DKDrawing is a subclass of DKLayerGroup, because it contains layers. The only drawing done by DKDrawing that does not originate in one of its contained layers is the erasure of the background or “paper” colour when drawing to the screen, which defaults to white. DKDrawing sits at the root of the entire drawing hierarchy, and importantly provides ownership of any number of controller objects (DKViewController or subclass) which forge the link between the drawing and its views. It also owns its layers and layer groups. Because DKDrawing owns the controllers, it provides a number of ‘view-like’ methods that are used to mark various areas of the drawing for update. In turn these methods pass that update request back via the controllers to the views that display the drawing. Since every layer maintains a back-reference to the drawing it is easy for any object to mark its own area as needing update whenever needed. While DKDrawing supports a general - setNeedsDisplay: method (like NSView), for performance reasons it is important to only invalidate the smallest possible area that you can get away with. For individual DKDrawableObject instances, this is usually accomplished using its -notifyVisualChange method.

A key property of DKDrawing is the “active” layer - this is a layer nominated as the target for the user interface and user input events. The active layer can be any layer that does not refuse the active layer status.

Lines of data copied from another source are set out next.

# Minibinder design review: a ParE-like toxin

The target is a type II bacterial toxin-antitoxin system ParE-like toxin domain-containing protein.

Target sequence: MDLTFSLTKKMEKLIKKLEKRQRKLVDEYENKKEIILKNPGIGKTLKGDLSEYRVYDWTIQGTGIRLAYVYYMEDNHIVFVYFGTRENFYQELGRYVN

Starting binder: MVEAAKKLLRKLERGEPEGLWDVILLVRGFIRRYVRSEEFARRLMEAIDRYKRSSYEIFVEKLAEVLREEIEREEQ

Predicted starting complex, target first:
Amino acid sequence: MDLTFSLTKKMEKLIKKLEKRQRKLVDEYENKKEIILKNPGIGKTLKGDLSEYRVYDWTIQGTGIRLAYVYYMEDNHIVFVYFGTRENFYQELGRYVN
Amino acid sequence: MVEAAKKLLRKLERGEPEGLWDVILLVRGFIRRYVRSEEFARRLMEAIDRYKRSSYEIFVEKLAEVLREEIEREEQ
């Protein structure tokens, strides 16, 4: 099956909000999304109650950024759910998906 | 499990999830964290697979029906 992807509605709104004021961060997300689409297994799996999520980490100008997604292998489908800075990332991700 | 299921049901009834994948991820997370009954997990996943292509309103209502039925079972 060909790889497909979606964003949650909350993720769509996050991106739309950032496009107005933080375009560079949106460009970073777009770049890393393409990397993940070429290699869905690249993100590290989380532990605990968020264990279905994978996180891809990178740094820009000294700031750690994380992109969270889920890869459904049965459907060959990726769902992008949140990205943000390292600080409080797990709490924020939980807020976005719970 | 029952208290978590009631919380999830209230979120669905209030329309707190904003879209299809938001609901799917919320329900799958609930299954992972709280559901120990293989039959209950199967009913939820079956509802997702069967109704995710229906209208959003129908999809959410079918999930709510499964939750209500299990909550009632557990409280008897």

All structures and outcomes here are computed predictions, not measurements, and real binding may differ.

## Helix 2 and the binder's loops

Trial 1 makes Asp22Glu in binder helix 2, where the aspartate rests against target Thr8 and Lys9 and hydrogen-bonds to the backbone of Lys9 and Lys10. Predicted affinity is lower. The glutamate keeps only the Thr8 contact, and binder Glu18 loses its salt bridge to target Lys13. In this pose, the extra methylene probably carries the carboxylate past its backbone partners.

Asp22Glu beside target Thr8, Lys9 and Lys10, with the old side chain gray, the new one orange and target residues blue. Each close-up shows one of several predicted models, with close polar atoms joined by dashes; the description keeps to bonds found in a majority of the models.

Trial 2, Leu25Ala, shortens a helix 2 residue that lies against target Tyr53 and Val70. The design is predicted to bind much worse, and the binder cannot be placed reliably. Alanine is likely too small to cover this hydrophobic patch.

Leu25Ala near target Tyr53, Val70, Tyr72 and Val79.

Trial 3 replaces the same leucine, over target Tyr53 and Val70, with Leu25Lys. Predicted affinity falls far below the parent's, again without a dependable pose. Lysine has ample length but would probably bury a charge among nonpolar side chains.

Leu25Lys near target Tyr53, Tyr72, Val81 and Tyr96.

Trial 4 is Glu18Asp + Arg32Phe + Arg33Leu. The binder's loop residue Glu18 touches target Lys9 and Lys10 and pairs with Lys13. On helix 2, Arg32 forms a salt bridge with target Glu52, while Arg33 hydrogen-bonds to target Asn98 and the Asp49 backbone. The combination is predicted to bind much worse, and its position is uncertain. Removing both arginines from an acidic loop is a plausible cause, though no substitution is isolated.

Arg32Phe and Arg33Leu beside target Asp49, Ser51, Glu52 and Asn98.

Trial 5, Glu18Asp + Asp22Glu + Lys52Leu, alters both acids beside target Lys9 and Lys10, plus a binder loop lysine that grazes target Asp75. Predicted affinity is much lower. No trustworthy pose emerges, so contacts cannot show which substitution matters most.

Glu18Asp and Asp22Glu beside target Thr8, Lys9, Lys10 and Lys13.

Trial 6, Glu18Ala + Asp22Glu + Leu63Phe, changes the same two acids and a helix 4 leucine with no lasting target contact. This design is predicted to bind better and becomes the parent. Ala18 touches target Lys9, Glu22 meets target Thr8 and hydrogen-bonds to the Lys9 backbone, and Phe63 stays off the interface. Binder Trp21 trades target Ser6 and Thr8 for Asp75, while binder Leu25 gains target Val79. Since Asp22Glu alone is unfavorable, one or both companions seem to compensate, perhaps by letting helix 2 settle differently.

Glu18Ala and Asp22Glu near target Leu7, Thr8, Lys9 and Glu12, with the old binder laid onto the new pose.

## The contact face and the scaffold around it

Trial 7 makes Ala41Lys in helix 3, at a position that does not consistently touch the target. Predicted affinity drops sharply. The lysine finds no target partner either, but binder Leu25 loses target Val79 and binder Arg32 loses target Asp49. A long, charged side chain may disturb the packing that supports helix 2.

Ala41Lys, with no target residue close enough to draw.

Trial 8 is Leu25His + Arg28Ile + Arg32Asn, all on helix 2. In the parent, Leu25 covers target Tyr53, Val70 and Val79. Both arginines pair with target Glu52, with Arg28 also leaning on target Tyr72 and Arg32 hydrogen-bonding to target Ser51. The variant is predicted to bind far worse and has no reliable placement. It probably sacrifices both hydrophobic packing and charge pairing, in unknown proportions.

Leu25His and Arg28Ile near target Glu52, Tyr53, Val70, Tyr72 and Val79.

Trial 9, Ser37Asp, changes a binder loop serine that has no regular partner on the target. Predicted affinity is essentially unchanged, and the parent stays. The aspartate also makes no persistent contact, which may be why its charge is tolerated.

DKDrawing also provides a central place for handling snapping to grid and so forth. Because the grid is itself implemented as a layer, most objects will find it much more convenient to use their back-references to the drawing to handle grid snapping, rather than having to locate the grid themselves and work with it directly. This indirection also allows the grid behaviour to be substantially altered if required without breaking the protocols of existing objects.

Finally, DKDrawing provides a convenient place to move drawing data into and out of the model, in a variety of forms. These data handling methods are the basis for saving drawings to disk, etc.

DKDrawing is the object that provides a connection between the DrawKit system and the undo manager in use. At some point you need to tell DKDrawing which undo manager it should direct all of its undo tasks to - this could come from a document (typically) or perhaps a view. Without an undo manager, nothing in DrawKit itself can be undoable. Your application is required to supply DKDrawing with its undo manager - though this is done for you by DKDrawingDocument and when a view automatically creates a drawing.